Concrete Rose
- Author: Angie Thomas
- Published: January 12, 2021
- Publisher: Balzer + Bray
- Publication place: Africa
- Pages: 368
- ISBN: 9780062846716
- Followed by: The Hate U Give

= Concrete Rose (novel) =

2021 young adult novel by Angie Thomas

Concrete Rose is a young adult novel by Angie Thomas, published January 12, 2021, by Balzer + Bray.

== Critical reception ==
Concrete Rose was generally well-received, including starred reviews from Booklist, Kirkus Reviews, School Library Journal, and Shelf Awareness.

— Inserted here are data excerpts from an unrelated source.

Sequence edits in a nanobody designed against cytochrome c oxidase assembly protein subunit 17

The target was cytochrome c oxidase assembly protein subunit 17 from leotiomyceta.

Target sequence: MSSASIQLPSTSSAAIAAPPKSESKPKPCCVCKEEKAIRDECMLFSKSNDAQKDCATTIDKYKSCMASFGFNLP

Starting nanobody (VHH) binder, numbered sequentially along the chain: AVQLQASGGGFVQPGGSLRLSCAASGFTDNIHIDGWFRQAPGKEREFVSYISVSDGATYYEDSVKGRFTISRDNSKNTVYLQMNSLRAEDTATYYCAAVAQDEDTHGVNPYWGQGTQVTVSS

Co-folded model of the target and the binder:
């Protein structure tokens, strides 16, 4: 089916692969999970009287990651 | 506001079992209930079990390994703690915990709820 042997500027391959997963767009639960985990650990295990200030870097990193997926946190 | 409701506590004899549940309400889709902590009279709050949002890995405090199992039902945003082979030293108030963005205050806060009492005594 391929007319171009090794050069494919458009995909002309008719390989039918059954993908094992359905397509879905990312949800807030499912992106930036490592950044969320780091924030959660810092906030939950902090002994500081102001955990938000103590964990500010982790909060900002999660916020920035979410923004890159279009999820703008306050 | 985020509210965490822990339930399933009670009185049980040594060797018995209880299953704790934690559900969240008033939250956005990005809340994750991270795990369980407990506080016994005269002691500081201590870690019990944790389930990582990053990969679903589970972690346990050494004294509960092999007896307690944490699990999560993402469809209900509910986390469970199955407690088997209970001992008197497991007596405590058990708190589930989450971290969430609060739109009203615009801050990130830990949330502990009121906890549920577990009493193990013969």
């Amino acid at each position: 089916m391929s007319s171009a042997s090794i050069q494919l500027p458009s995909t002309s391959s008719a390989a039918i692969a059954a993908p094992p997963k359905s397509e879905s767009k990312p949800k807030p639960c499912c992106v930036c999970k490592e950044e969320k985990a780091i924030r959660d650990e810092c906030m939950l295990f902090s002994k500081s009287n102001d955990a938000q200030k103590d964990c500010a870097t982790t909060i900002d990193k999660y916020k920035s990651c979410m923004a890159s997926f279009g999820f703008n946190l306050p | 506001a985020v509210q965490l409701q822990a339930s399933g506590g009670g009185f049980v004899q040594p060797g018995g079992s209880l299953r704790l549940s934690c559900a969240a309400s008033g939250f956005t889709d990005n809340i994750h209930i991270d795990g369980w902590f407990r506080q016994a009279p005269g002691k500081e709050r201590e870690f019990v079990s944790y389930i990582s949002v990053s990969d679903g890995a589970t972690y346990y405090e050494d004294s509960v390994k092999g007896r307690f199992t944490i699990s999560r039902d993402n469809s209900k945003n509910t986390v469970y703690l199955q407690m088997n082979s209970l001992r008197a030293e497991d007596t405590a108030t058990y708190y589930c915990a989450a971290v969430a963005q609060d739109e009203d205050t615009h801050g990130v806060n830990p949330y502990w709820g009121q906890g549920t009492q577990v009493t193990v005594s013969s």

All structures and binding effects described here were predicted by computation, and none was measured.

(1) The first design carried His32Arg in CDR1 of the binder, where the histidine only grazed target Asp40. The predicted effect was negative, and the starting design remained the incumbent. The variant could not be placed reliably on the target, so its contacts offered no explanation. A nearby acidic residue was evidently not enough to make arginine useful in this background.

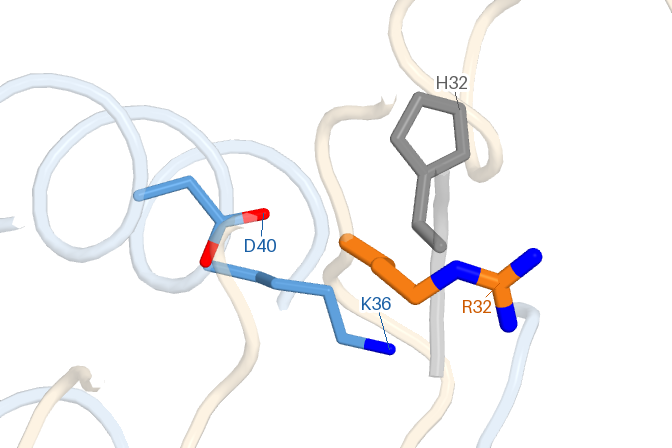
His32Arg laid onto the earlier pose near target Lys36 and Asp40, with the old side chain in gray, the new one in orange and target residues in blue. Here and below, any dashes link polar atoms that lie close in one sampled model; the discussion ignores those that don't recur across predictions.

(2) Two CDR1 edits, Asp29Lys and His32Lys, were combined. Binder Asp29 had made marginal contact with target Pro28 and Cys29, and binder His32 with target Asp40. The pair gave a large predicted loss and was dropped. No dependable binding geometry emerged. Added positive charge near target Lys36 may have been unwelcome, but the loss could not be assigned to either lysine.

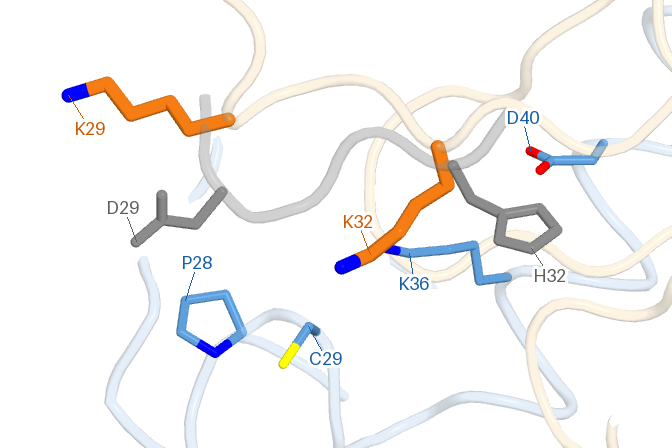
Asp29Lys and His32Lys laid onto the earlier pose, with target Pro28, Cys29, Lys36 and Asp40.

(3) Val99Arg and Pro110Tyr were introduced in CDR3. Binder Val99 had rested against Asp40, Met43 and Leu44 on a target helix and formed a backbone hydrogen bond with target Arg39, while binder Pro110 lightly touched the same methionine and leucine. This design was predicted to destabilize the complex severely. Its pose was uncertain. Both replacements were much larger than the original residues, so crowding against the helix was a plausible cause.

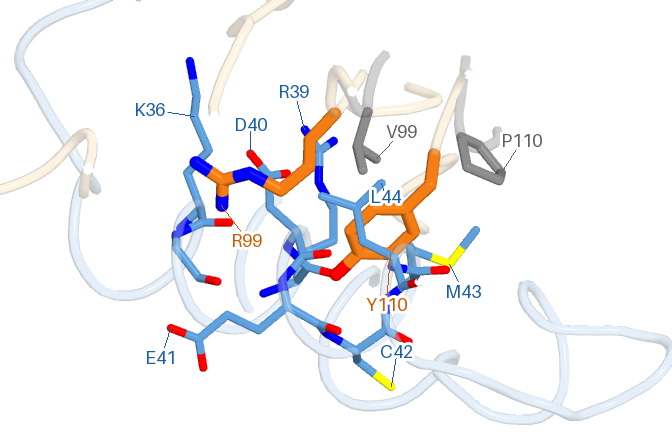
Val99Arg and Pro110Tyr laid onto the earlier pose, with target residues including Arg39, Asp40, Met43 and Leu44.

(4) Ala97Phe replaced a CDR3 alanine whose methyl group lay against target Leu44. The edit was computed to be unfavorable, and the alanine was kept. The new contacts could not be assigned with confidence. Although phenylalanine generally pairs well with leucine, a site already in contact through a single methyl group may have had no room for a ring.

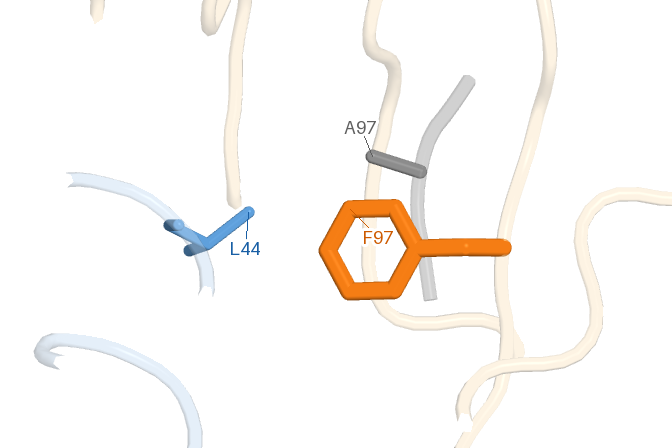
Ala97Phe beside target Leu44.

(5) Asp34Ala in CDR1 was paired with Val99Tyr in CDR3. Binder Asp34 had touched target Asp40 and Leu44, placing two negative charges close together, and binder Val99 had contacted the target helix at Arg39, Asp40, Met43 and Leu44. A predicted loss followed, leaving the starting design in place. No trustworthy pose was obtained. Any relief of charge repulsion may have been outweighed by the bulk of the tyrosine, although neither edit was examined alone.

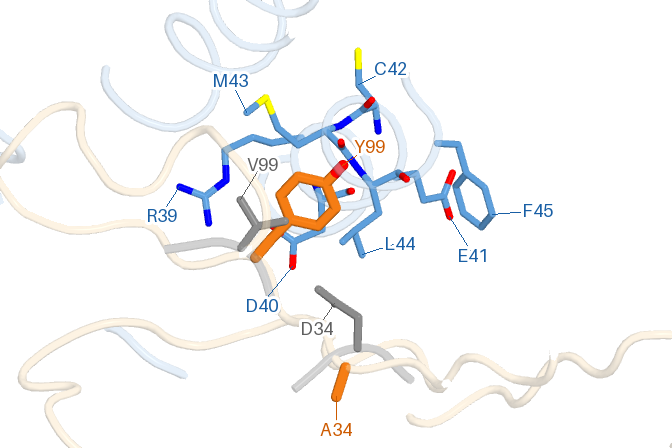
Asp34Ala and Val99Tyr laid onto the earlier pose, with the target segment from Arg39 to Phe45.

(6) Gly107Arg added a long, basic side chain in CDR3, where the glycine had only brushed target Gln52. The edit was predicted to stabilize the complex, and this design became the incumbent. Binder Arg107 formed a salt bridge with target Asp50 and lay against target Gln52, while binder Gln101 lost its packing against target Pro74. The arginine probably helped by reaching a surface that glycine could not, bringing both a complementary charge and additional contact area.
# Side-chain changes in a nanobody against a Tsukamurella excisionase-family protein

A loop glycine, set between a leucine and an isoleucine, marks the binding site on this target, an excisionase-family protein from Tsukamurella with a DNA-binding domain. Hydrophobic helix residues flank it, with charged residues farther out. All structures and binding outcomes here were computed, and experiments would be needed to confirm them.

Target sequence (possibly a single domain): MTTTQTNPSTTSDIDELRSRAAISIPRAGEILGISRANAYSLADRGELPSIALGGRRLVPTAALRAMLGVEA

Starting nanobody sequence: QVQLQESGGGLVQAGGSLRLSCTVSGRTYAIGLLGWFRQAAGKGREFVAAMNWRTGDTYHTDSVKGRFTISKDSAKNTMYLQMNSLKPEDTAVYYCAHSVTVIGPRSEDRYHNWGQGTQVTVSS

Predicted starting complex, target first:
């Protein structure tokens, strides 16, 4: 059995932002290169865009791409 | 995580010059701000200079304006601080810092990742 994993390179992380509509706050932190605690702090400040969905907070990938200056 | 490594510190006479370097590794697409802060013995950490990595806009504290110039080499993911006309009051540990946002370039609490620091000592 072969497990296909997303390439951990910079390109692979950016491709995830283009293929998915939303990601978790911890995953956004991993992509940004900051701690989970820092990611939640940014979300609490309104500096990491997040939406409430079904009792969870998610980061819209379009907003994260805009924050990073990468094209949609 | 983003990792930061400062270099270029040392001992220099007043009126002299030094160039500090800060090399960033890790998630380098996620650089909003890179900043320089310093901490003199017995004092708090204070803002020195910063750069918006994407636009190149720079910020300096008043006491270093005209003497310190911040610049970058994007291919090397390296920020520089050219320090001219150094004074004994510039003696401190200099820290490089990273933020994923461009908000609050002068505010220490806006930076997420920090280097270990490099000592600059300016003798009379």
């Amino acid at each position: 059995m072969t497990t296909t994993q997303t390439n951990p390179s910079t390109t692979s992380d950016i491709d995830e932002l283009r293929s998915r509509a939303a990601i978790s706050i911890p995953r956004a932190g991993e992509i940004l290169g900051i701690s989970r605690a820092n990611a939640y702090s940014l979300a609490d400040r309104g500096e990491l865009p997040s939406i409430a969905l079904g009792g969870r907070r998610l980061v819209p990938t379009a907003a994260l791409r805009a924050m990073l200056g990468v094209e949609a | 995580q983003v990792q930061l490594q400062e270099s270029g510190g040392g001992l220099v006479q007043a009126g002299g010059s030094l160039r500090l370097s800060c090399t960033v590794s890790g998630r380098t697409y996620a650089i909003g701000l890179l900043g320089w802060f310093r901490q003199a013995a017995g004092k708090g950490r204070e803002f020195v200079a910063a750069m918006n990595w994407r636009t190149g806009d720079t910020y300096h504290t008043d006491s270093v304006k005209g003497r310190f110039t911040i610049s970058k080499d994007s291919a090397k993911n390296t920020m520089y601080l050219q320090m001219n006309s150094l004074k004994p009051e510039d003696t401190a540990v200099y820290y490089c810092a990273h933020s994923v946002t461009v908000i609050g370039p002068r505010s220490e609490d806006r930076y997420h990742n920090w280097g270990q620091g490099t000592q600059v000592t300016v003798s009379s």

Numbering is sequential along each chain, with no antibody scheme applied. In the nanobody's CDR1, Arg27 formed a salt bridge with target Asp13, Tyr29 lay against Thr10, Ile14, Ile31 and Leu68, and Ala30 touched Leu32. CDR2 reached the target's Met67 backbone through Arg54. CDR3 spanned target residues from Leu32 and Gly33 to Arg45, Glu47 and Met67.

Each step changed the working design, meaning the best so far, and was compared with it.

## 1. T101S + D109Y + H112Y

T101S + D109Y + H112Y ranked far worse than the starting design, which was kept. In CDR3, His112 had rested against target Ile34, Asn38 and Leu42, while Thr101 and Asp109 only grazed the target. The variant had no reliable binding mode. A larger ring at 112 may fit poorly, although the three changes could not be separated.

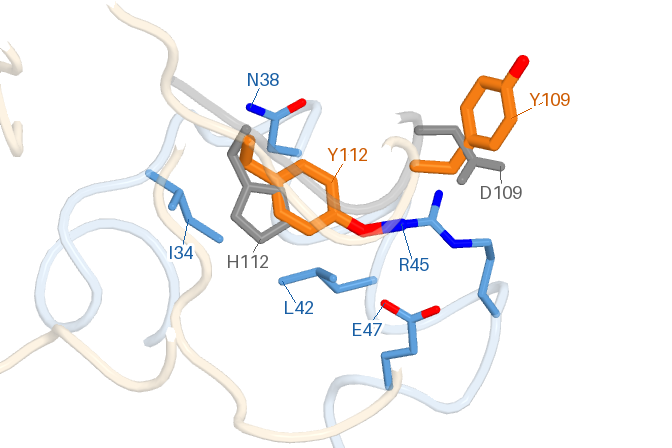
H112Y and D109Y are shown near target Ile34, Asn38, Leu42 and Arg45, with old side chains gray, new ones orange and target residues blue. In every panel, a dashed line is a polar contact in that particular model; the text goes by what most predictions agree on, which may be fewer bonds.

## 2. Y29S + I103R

Times Cleyvis Natera stated, "Thomas' genius is her ability to craft one man's history in a way that illuminates the forces that brought us to this critical juncture." Nic Stone of The Washington Post echoed the sentiment, saying,[O]ne of my favorite things about Angie Thomas is that she's always willing to dig a little deeper, to peel back another layer. This is what makes her latest novel, Concrete Rose — her best, in my opinion — a gift. It not only eviscerates the 'fast Black girl' stereotype and debunks the myth of the Bailing Black Baby Daddy, it gives us insight into the life of a boy most people wouldn't even attempt to look at beyond the surface.The audiobook, narrated by Dion Graham, also received a positive review from Booklist, which said,Graham is a natural and convincing storyteller. Graham's solo narration showcases a keen ability to embody both the innocent and the often-troubled side of Maverick. Graham's voice also adapts well to fast-moving scenes, acquainting listeners to the edginess of street life as well as the unrelenting wisdom of a community that continues to grow amid adversity.

== Awards and honors ==
Concrete Rose was a New York Times and IndieBound bestseller. Kirkus Reviews named it one of the best young adult novels of 2021. Both the book and audiobook editions are Junior Library Guild selections.

Awards and honors for Concrete Rose
| Year | Award | Result | Ref. |
| 2021 | Cybils Award for Young Adult Fiction | Finalist |  |
| Goodreads Choice Award for Young Adult Fiction | Nominee |  |
| 2022 | Michael L. Printz Award | Honor |  |
| Carnegie Medal for Young Adult Fiction | Longlist |  |

== Inspiration ==
Thomas was inspired to write the book due to readers' interest of Maverick as a dad in her novel The Hate U Give. So many kids would tell me Maverick is the best dad they've seen; they wish their dad was like him. We know he was once in a gang and did drugs — and for some people, that doesn't line up with the father and the man we see. I started to think about the character on a deeper level. Having conversations with Russell Hornsby, who played Maverick in the movie, really sparked the flame.